When you've made the decision that you want to have some sort of shelter for whatever emergency that may come in the future, you have to first do some research into underground shelters.

You need to know what your needs will be while you're in the shelter, and you most certainly need to make sure that the shelter you build will be strong enough to protect you, not collapse on you and become "your gravest mistake."

Underground shelters need to be sufficiently ventilated and have a plentiful supply of certain items that will ensure your survival, such as the basics of food and water. And don't forget plumbing. Just like your home has either a sewer or septic system, your shelter will need some way of dealing with waste too.

Underground Shelters Need To Be Constructed With Proper Materials

There's a wide variety of materials you can use in constructing underground shelters. Some materials and recycled items that some people suggest are more fads than anything else and should be avoided. Think twice before you consider using such things as pre-built steel shipping containers or large plastic pipes used for construction purposes. Every so often someone comes up with an idea to use these kinds of items for underground shelters but engineers will tell you that a lot of these "latest fad" suggestions are nothing more than death traps.
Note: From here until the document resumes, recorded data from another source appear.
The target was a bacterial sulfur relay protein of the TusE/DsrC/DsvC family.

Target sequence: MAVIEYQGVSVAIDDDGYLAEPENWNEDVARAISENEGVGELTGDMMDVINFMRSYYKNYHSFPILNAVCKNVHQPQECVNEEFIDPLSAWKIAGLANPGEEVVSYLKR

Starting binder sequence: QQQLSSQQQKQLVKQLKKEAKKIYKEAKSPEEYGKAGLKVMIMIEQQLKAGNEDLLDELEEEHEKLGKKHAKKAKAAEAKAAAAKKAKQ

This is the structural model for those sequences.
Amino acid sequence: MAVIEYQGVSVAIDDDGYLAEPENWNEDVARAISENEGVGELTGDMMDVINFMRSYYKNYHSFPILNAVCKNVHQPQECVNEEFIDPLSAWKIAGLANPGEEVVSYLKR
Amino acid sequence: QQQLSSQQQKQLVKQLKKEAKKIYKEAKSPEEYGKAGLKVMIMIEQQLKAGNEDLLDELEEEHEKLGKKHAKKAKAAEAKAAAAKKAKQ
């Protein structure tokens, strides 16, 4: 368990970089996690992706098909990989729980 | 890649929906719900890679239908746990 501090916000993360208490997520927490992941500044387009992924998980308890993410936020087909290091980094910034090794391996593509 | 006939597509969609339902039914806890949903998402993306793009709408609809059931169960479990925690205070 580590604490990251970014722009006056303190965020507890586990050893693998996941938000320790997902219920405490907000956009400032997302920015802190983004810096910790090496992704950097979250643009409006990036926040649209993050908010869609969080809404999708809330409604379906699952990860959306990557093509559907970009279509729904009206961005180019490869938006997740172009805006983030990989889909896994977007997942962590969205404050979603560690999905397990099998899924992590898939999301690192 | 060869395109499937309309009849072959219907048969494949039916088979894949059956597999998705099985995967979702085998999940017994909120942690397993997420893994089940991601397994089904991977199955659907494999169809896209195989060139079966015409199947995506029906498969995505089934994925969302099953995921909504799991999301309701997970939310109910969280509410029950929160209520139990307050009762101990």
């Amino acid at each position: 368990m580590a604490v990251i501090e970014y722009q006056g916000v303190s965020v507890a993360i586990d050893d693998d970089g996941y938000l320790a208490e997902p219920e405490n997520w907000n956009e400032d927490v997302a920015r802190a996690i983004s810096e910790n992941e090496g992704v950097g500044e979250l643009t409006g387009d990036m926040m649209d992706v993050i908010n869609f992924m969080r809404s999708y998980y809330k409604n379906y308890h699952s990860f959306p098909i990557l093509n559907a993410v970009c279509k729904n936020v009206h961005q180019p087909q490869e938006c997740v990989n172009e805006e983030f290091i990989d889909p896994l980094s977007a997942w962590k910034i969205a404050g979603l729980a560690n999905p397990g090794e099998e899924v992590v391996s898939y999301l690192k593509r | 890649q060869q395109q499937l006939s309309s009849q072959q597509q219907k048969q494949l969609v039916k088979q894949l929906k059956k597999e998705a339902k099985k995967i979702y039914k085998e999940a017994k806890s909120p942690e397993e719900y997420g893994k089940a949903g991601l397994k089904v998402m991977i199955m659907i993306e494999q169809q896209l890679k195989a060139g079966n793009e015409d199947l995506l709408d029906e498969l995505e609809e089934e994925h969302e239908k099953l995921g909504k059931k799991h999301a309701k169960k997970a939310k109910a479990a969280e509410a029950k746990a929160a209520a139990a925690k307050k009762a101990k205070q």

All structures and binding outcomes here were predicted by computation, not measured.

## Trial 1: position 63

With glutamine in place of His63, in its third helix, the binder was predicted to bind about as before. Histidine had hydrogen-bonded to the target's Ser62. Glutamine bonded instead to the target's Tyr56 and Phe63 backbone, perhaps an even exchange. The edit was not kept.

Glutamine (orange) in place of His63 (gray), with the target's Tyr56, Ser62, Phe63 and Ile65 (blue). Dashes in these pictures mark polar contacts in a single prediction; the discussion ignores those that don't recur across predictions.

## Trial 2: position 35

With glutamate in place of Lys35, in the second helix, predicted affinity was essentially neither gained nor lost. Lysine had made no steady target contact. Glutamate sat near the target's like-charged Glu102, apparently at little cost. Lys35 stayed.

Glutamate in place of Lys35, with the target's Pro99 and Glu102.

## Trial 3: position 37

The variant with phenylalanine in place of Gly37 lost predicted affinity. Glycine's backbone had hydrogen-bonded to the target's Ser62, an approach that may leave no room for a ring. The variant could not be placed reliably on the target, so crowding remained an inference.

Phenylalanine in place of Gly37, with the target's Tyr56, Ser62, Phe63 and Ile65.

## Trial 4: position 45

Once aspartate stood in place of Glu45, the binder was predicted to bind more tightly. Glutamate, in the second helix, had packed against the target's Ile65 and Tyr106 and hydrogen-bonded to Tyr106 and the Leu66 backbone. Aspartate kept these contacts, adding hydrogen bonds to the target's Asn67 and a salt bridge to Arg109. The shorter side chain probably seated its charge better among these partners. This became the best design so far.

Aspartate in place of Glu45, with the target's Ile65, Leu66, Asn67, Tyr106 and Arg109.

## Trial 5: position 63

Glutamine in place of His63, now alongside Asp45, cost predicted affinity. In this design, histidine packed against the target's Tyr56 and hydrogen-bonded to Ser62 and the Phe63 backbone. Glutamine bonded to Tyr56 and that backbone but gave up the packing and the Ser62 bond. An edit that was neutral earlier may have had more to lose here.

More common sense materials for building underground shelters include: concrete blocks; reinforced poured concrete; stone; wood and steel. The most important factor to consider in the design and construction process is the amount of continuous strength and support you'll get with the end result.

In other words, you can make something that's strong for a short period of time, but could become weakened or collapse with the passage of time or of course if a major disaster like a bomb blast or earthquake hit your area.

Don't just take someone's word for it that their design is right for your shelter just because you saw them build one on an internet video. If you're serious about underground shelters that save lives as opposed to take them, spend the extra money and consult with an engineer before building.

Consider Using Wood for Underground Shelters

While it may not be the very best option in terms of strength for underground shelters, wood is still a good option in terms of strength compared to a lot of other options and it can be the least expensive, depending on the cost of lumber in your area. If you're building a wood shelter and you don't have the services of an engineer or architect to tell you how to design it, you can probably build one yourself that's about eight to ten feet wide, and whatever length you choose.

But don't make it too long. Use common sense. Remember, you're building a shelter, not a second home.

As long as you keep the width no wider than eight or ten feet and have vertical support beams running down the center of the shelter to maintain structural integrity for the roof or ceiling, you'll be doing ok.

Concrete Block Underground Shelters Are a Great Option

Underground shelters made of a combination of concrete blocks and mortar is a much stronger option than wood, although they do cost quite a bit more. When comparing the materials only, the cost per square foot between wood and concrete block underground shelters is just about the same with the block version leaning just a little more expensive.

But the concrete block option gets more expensive if you're not a trained brick mason and most of us aren't. If you are not highly experienced with masonry work, don't try to learn in a day and hope you'll be a quick learner. Masonry work takes a lot of practice and it's better and safer to hire a mason to build a concrete block shelter for you.